In recent years, electric scooter companies have popped up in multiple cities. While some pilot programs have failed (including one in Frisco in 2018), many traffic experts believe this kind of “last-mile” technology will play a key role in future urban mobility as it allows people in dense areas to more easily traverse distances that would otherwise require a significant walk or short car trip.
on the horizon
New technology such as autonomous vehicles will likely change the game one day, although it is difficult to predict with certainty when – or whether – they will come into widespread use. Even helicopters could play a role in Frisco’s transportation future. In 2019, a helipad was built at Frisco Station as the first test site for Uber Elevate. The rideshare company hopes to one day make airborne ridesharing a viable option for people looking to get around the city. But there are no guarantees that will happen.
Frisco is working with a company called Etalyc as part of a pilot program that uses analytics to evaluate traffic-signal timing (the program is expected to wrap up in spring 2022). Meanwhile, video-analytic technology employing cameras mounted on traffic signals may work to identify potential traffic safety issues. Although the city maintains records of traffic accidents, such technology is designed to pinpoint close calls in regard to crashes as well as other red flags.

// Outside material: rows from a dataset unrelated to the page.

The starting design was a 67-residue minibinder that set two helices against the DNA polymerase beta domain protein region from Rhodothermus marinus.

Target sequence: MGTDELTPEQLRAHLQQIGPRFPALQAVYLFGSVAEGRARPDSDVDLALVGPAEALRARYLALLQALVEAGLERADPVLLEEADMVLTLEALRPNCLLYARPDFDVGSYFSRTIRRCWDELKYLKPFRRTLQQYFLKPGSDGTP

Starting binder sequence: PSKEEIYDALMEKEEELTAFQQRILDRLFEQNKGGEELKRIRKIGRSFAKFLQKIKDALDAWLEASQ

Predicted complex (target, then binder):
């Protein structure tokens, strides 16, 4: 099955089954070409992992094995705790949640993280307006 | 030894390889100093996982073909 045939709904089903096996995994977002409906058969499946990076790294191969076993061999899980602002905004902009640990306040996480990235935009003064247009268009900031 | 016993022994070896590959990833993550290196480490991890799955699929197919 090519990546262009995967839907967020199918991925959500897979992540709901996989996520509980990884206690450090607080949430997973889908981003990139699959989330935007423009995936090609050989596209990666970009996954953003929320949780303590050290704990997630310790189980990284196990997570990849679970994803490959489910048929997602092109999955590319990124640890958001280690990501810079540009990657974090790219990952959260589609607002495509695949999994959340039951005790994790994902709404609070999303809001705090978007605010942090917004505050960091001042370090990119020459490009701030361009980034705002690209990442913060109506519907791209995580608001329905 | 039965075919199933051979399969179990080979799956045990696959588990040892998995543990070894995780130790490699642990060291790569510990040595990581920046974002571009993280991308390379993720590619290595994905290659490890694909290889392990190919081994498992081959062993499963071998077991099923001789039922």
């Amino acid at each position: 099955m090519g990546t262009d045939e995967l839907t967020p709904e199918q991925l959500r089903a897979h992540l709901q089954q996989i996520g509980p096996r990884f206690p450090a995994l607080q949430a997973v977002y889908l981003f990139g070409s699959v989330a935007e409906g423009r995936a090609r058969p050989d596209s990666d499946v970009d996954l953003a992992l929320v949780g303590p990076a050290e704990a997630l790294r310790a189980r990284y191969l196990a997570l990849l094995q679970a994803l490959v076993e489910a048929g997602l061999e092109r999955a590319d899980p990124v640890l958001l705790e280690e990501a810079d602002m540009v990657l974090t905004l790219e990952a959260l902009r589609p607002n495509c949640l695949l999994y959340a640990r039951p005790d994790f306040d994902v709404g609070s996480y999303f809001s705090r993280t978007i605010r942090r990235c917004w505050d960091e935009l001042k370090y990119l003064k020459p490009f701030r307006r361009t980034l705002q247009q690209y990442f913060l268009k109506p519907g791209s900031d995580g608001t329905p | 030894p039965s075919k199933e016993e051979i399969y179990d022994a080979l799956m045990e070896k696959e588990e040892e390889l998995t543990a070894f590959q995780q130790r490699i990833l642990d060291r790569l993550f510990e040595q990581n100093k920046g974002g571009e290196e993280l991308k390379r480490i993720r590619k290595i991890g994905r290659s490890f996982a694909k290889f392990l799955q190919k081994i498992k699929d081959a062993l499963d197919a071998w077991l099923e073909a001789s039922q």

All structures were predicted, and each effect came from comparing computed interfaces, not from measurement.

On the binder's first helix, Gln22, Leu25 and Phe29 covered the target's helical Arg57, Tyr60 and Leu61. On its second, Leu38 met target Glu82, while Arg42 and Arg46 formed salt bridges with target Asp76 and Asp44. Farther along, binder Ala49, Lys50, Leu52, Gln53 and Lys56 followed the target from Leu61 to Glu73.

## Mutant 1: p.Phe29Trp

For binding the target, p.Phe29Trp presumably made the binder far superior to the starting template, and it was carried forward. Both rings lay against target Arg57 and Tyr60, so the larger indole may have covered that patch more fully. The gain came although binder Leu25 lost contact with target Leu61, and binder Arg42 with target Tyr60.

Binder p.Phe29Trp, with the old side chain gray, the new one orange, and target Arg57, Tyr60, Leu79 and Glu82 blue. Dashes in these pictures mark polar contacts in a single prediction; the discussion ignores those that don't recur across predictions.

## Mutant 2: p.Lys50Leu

Traditional traffic monitoring relies heavily on detection systems that can mine data. In recent years, some vehicles have been equipped with onboard modems, as well as 4G and 5G systems. Automakers pull data from those vehicles, which one day may be available for cities to access. It would obviously come at a cost, but that price point could prove to be more economical than installing additional traditional traffic-monitoring devices.
Currently, top-end traffic signal technology can detect a car in a turn lane and deduce that the driver wants to turn left. In the future, technology may allow cars to communicate directly with the signals instead of with sensors attempting to guess a driver’s intent.
“That would be the ultimate goal,” Moen says.